Specifically, they showed that ectopic RMRP suppressed p53 activity by promoting MDM2-induced p53 ubiquitination and degradation, while its depletion activated the p53 pathway.

"We transfected the RMRP-encoding plasmids as ectopic RMRP into HCT 116 cells and demonstrated that the expression of p53 and its target genes was significantly down-regulated," Zhou said.

He explained that HCT116 is a cell line commonly used in CRC research and that "RMRP depletion was achieved through [short interference] siRNA or CRISPR-Cas9 gene editing." RMRP was then shown to promote CRC growth and proliferation in a p53-dependent manner both in vitro and in vivo, with RMRP's anti-53 activity being achieved via its partner, small nuclear ribonucleoprotein A (SNRPA1).

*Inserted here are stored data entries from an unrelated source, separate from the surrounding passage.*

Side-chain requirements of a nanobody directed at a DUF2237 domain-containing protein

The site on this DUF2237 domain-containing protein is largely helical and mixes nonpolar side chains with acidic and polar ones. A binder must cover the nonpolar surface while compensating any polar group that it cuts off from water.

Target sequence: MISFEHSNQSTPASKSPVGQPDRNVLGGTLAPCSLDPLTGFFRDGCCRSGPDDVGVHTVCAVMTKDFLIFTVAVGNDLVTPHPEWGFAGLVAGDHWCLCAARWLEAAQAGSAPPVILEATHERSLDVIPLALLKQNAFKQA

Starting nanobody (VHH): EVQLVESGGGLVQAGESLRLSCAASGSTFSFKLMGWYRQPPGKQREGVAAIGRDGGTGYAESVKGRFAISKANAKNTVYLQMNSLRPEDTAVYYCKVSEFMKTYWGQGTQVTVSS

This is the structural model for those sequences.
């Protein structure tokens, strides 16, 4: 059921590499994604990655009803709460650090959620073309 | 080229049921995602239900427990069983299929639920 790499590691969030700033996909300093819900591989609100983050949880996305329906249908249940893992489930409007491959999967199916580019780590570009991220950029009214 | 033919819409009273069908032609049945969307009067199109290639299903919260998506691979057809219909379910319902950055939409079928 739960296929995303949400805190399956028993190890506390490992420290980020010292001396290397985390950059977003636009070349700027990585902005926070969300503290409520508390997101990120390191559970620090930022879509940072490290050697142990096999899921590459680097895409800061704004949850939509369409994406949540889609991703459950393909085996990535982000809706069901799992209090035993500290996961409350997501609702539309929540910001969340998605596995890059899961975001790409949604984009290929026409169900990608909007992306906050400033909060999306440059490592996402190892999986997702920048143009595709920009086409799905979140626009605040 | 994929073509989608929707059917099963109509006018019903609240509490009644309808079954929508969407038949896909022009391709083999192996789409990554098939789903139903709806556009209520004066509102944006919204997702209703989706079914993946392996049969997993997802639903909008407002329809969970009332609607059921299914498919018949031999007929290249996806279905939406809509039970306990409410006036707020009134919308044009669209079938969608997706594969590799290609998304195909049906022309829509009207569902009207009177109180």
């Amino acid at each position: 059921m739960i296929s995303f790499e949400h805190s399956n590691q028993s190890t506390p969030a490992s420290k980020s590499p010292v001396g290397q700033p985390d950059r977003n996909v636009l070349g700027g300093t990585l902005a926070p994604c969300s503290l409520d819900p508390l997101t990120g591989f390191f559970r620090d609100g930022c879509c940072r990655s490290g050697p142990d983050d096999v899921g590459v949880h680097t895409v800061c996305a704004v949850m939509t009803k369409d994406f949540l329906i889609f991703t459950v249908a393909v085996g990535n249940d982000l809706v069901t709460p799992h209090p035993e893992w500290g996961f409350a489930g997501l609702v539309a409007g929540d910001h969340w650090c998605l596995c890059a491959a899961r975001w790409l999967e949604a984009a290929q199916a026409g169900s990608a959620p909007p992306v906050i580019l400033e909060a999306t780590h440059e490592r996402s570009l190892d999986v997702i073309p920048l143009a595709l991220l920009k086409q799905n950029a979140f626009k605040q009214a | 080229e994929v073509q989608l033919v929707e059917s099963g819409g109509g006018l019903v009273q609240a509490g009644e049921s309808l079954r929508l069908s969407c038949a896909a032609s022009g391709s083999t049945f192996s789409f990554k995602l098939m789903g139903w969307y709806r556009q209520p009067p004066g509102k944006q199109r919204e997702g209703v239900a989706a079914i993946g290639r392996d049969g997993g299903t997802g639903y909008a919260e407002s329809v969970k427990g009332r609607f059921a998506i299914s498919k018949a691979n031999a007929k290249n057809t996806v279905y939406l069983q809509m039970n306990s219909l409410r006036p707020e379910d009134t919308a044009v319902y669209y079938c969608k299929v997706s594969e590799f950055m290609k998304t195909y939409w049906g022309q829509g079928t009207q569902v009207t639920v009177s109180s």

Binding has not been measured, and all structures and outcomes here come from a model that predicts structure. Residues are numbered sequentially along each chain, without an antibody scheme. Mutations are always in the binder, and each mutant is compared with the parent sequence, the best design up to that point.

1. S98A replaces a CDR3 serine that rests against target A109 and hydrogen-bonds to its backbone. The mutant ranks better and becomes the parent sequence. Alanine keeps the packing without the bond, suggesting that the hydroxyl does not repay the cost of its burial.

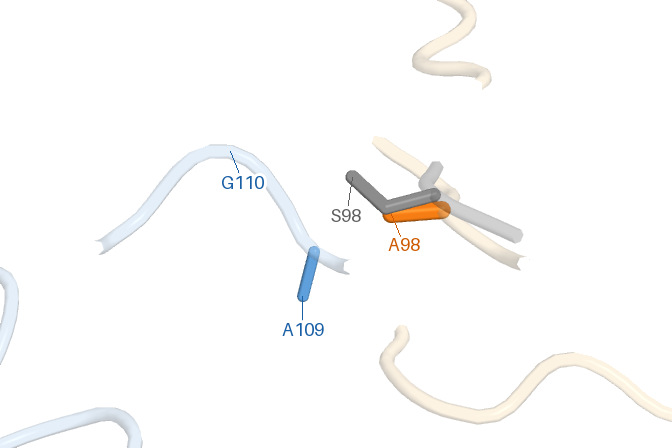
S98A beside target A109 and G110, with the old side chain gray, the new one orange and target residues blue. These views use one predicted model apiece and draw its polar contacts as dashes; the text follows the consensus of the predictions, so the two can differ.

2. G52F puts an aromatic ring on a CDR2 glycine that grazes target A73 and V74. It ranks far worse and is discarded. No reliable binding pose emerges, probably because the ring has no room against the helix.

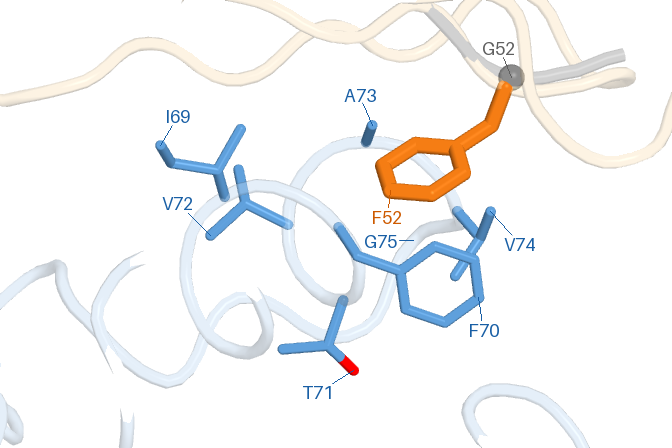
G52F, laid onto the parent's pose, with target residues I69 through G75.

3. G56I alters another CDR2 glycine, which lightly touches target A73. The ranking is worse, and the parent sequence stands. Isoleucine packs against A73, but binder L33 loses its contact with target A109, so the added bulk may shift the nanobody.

"Ectopic RMRP significantly and dramatically promoted HCT116, but not HCT116p53-/- colorectal cell proliferation, with nude mice inoculated with HCT116 or HCT116p53-/- cells being used to demonstrate p53 dependency," said Zhou.

"These results suggest RMRP is a potential target in wild-type (WT) p53-harboring CRC," he said.

RMRP was further demonstrated to interact with SNRPA1 and sequester it in the nucleus, blocking its lysosomal proteolysis via autophagy.

Nuclear SNRPA1 was then shown to interact with p53 and enhance MDM2-induced proteasomal p53 degradation, while SNRPA1 ablation completely abrogated RMRP regulation of p53 and tumor cell growth, suggesting SNRPA1's key role in RMPR's anti-p53 function.

"Ablation of SNRPA1 mediated via siRNA significantly induced p53 activity and suppressed CRC cell growth," noted Zhou.

"In SNRPA1-knockdown CRC cells, ectopic RMRP failed to inhibit expression of p53 and its target gene p21, while [genetic] knockdown of SNRPA1 completely restored RMRP-induced CRC cell growth," he said.

PARP inhibitors were shown to induce RMRP expression via the transcription factor, CCAAT enhancer binding protein beta (C/EBPbeta), while RMRP conferred tumor resistance to PARP inhibition by preventing p53 activation.

Together, these findings show that in CRC, RMRP is oncogenic by inactivating p53 via SNRPA1, that targeting RMRP enhances sensitivity of CRC cells to PARP inhibition by reactivating p53, and may explain PAPR inhibitor resistance.

On the implications of these findings for the future management of CRC, "both RMRP and SNRPA1 might be ideal targets in combination with chemotherapy and PARP inhibitors in the treatment of WT p53-harboring CRC," said Zhou.

"Additionally, SNRPA1 was recently found to promote cassette exon inclusion and cancer metastasis, could be a pluripotent target," he noted, adding, "I believe exosome-delivered siRNA targeting RMRP or SNRPA1 might be a promising strategy for future clinical application."

Moreover, "more than 50% of CRCs sustain p53 mutations, significantly affecting cancer progression and treatment. We are therefore interested in exploring novel biomarkers or targets within the context of differential p53 status, which will be important in the development of targeted therapies."